### Task brief
Please take the entries below from the first line through the line containing "The predicted pose" and repeat them exactly, leaving out everything after.

### The records
########################################

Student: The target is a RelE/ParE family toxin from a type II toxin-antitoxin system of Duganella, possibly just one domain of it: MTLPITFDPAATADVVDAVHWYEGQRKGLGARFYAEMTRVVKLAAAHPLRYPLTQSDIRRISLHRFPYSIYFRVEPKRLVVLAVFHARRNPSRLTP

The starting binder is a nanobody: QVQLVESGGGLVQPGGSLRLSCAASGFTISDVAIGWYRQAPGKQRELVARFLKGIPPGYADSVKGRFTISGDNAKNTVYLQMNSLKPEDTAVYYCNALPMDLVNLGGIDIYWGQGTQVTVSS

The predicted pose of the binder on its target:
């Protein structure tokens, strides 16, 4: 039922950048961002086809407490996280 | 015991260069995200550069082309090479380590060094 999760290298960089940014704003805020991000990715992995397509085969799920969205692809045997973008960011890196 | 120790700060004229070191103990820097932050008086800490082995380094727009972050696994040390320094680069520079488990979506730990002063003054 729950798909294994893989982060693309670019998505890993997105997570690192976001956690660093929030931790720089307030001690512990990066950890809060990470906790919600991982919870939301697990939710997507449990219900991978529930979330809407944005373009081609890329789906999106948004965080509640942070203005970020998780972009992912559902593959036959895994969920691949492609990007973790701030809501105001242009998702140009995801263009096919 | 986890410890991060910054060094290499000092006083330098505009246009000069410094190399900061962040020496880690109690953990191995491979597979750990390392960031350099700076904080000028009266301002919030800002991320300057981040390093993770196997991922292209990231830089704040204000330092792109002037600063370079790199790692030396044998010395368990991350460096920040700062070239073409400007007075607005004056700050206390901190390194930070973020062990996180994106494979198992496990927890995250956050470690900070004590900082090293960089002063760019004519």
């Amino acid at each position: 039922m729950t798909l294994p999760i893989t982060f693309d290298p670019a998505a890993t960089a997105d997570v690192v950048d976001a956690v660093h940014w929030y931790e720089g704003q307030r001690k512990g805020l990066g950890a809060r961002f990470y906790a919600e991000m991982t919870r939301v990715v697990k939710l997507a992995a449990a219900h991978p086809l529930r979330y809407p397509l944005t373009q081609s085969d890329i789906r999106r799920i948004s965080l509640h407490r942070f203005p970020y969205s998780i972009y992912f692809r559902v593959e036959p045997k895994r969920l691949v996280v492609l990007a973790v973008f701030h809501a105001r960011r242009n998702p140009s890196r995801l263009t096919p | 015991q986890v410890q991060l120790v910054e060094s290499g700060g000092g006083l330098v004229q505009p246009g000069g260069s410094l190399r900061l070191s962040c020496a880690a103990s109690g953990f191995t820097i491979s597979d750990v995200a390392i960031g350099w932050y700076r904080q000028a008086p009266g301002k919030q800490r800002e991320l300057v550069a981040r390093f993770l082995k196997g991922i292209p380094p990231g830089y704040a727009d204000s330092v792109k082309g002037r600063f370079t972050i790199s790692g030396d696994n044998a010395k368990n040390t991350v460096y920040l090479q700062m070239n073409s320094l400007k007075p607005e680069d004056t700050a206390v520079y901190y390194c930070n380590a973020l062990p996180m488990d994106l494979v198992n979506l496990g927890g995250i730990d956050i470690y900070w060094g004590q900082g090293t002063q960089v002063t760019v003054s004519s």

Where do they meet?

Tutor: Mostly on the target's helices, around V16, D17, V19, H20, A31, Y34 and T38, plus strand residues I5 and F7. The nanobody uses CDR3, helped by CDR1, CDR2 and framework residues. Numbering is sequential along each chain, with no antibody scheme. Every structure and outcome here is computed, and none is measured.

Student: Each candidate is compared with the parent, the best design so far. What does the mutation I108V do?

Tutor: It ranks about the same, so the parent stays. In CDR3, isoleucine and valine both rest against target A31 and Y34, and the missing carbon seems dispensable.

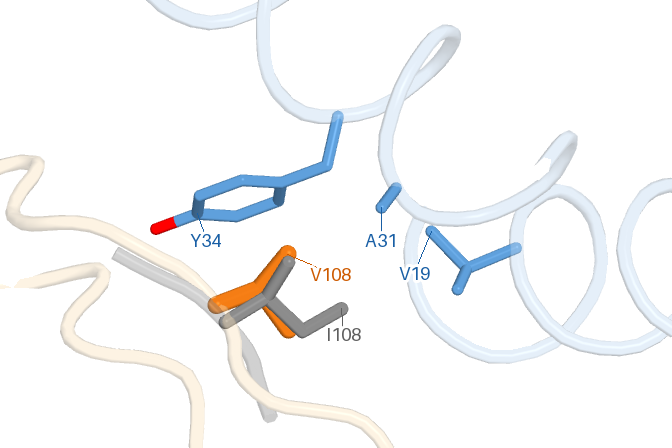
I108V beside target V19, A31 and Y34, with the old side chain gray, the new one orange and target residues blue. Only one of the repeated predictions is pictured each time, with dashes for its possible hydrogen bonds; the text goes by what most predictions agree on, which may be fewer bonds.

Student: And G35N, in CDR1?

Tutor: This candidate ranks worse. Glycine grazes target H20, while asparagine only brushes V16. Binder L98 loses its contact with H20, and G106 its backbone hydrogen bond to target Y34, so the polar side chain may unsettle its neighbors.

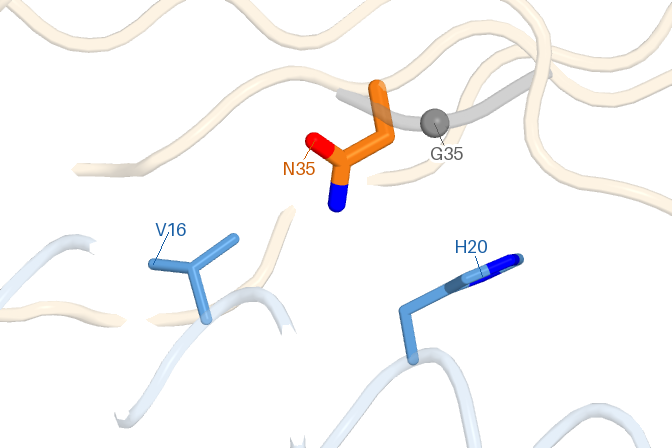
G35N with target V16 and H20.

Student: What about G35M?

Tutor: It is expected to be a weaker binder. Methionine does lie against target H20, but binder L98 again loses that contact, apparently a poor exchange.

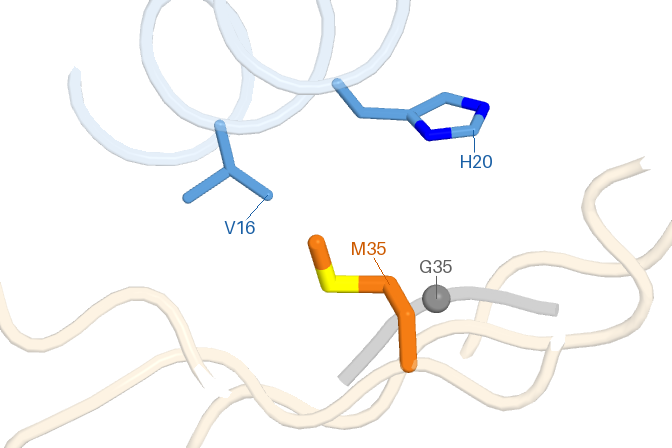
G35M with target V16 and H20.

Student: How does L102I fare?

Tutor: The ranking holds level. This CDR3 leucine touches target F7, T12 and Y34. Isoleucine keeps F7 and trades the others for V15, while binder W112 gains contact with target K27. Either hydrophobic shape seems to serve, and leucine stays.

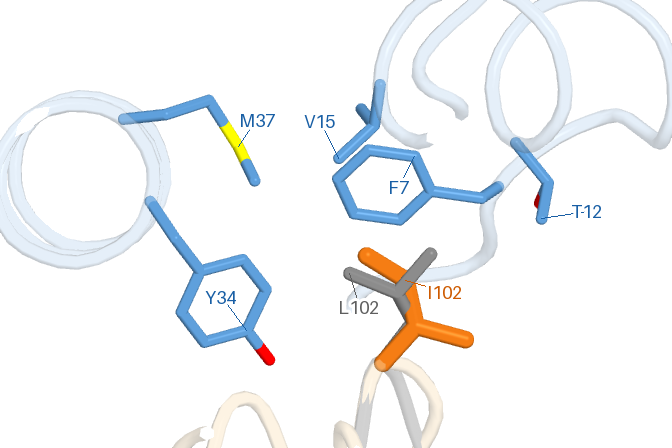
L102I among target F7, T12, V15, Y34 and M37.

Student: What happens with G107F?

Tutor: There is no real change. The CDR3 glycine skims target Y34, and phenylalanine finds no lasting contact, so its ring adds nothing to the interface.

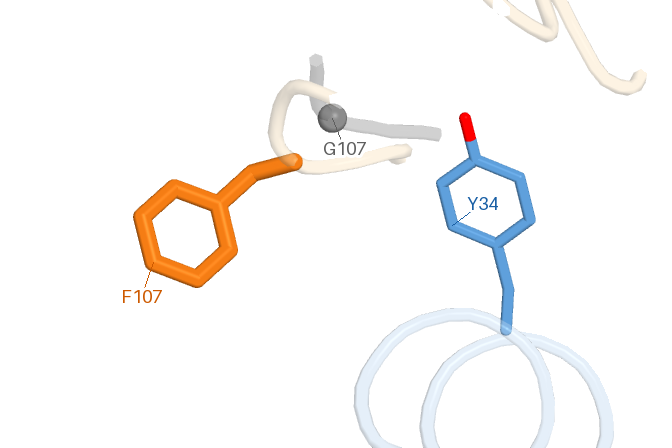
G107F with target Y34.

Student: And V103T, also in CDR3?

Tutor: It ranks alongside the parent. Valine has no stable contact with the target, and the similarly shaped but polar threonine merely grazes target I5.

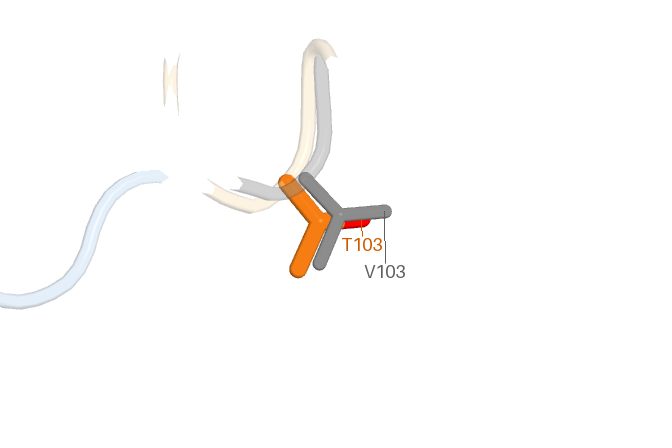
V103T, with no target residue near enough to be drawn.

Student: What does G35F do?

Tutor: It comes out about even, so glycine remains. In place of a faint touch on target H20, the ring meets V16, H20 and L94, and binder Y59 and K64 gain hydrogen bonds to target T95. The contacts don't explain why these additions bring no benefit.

########################################

### Result for this task
Student: The target is a RelE/ParE family toxin from a type II toxin-antitoxin system of Duganella, possibly just one domain of it: MTLPITFDPAATADVVDAVHWYEGQRKGLGARFYAEMTRVVKLAAAHPLRYPLTQSDIRRISLHRFPYSIYFRVEPKRLVVLAVFHARRNPSRLTP

The starting binder is a nanobody: QVQLVESGGGLVQPGGSLRLSCAASGFTISDVAIGWYRQAPGKQRELVARFLKGIPPGYADSVKGRFTISGDNAKNTVYLQMNSLKPEDTAVYYCNALPMDLVNLGGIDIYWGQGTQVTVSS

The predicted pose of the binder on its target:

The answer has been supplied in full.